• _Exercise instructions_
The reply must be the number of lines in the following material that include the word "acid", and nothing more.

Available data Block Start

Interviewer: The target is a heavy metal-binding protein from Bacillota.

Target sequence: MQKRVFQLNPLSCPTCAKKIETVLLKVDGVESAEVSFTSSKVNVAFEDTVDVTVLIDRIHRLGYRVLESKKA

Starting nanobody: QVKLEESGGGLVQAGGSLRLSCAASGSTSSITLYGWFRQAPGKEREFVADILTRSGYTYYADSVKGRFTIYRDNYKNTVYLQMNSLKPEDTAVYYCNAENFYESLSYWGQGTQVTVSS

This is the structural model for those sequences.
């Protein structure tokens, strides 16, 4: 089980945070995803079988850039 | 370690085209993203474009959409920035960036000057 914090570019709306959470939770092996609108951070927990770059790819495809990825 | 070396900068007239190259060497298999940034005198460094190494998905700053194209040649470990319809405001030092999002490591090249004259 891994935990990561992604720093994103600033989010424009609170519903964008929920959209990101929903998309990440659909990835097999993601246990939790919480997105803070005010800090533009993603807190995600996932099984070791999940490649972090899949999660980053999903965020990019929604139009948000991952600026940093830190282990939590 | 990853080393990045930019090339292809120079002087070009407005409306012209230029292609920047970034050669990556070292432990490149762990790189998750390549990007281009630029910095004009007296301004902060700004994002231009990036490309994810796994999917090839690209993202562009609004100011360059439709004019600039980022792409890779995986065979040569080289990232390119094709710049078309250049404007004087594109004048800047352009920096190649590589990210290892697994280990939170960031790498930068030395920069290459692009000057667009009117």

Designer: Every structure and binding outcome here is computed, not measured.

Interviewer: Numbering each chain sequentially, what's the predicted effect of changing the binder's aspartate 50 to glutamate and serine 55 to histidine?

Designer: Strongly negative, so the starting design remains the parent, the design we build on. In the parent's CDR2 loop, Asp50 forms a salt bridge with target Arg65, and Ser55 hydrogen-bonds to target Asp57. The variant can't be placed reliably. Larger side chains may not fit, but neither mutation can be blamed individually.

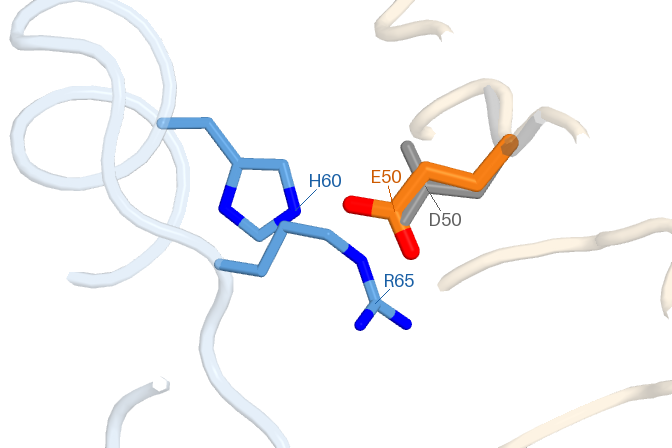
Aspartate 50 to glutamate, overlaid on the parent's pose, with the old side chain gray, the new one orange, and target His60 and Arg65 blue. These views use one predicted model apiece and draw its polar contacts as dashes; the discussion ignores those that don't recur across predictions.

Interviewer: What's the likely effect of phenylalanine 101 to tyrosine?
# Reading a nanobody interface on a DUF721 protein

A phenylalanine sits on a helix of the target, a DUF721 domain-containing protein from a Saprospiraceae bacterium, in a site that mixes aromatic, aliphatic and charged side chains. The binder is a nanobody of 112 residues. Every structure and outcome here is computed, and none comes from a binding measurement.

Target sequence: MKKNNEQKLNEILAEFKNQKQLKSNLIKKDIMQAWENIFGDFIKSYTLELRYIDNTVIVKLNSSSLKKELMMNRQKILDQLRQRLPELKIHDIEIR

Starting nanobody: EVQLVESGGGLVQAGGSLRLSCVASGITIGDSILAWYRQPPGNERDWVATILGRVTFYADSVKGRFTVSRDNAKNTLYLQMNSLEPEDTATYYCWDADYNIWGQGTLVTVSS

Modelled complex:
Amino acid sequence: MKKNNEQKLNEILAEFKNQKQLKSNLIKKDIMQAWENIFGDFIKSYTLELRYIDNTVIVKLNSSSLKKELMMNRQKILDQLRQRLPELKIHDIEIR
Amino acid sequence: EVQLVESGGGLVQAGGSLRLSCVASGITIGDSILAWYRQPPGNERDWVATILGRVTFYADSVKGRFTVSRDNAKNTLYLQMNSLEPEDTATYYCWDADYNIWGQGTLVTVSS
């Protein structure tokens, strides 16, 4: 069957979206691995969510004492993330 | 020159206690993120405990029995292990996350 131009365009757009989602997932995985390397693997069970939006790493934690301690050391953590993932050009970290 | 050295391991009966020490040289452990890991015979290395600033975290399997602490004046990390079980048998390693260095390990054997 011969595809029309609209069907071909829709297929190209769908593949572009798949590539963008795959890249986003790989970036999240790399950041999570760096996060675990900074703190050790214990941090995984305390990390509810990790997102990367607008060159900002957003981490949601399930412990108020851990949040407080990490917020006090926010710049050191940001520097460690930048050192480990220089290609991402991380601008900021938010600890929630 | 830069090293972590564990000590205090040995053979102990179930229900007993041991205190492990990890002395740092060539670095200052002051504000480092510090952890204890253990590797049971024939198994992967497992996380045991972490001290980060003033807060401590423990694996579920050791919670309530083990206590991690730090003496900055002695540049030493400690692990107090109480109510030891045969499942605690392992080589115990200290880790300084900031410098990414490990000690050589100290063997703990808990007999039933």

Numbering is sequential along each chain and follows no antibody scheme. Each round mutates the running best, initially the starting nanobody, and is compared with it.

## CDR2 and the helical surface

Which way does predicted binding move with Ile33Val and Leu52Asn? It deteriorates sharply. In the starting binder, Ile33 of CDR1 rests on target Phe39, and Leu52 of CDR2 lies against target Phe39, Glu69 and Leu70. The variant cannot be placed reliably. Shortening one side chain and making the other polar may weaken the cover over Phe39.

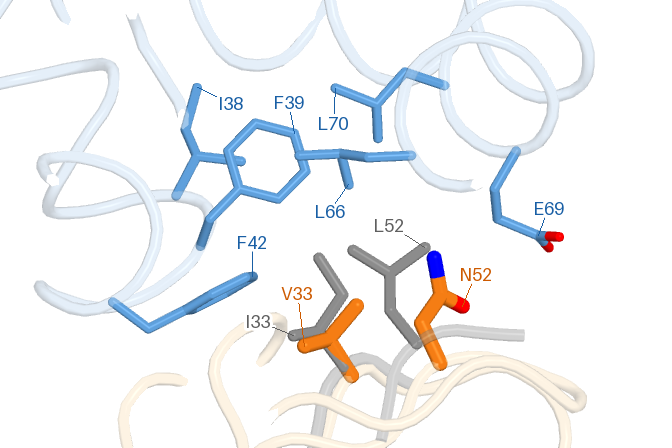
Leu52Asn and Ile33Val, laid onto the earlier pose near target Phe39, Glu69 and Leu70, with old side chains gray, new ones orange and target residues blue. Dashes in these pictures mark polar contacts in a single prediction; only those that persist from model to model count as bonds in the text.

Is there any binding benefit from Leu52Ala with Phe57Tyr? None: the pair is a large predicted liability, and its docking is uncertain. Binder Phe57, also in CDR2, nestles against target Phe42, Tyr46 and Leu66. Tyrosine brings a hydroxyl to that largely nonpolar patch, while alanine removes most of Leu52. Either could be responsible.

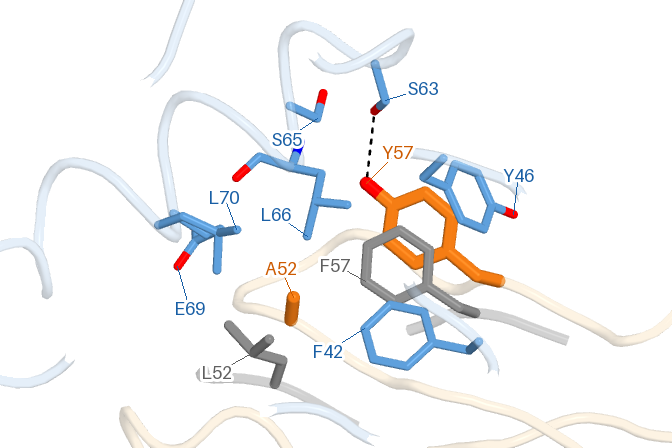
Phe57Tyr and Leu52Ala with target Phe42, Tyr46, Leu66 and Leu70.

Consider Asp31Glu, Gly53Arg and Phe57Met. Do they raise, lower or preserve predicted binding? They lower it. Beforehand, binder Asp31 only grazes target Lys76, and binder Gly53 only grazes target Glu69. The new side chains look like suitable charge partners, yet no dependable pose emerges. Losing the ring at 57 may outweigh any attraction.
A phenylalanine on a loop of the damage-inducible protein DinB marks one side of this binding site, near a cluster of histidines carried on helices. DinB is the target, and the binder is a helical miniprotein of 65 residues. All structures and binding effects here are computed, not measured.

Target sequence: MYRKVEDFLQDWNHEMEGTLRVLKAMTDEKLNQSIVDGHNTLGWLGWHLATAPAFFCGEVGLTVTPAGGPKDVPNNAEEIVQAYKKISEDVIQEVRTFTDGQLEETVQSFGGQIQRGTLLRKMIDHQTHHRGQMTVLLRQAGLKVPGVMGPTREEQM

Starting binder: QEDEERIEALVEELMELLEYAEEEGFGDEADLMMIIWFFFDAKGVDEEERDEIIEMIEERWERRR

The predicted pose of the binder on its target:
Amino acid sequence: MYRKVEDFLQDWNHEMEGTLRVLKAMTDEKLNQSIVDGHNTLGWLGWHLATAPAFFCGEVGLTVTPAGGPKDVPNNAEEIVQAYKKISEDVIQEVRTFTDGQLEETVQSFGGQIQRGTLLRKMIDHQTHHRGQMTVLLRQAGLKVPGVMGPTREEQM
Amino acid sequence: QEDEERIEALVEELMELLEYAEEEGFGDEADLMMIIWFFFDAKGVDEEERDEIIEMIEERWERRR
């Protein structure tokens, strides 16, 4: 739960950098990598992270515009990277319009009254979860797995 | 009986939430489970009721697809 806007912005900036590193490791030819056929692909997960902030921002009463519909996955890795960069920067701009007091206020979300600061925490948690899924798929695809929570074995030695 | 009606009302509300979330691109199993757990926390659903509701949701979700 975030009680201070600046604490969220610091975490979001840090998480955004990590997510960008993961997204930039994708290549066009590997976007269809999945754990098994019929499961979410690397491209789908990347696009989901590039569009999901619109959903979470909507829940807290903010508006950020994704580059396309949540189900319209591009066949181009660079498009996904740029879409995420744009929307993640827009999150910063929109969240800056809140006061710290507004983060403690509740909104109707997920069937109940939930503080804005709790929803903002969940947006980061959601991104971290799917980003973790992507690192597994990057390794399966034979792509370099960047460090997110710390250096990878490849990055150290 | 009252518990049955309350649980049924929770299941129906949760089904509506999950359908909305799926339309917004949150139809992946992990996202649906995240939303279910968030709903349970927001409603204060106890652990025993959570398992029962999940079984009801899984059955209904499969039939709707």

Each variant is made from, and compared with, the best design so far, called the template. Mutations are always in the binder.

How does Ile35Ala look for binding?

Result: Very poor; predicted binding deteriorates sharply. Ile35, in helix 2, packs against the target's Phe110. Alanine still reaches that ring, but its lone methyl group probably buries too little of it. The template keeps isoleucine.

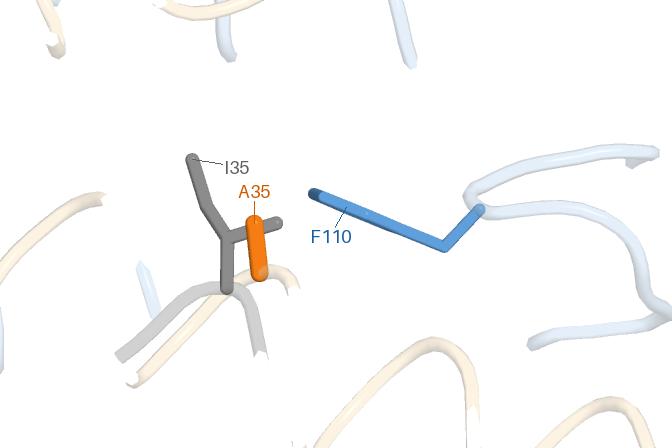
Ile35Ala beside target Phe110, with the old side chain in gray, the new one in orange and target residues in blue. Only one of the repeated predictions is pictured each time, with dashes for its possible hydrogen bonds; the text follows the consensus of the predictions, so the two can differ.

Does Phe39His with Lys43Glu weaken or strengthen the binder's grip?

Available data Block End

• _Exercise answer_
4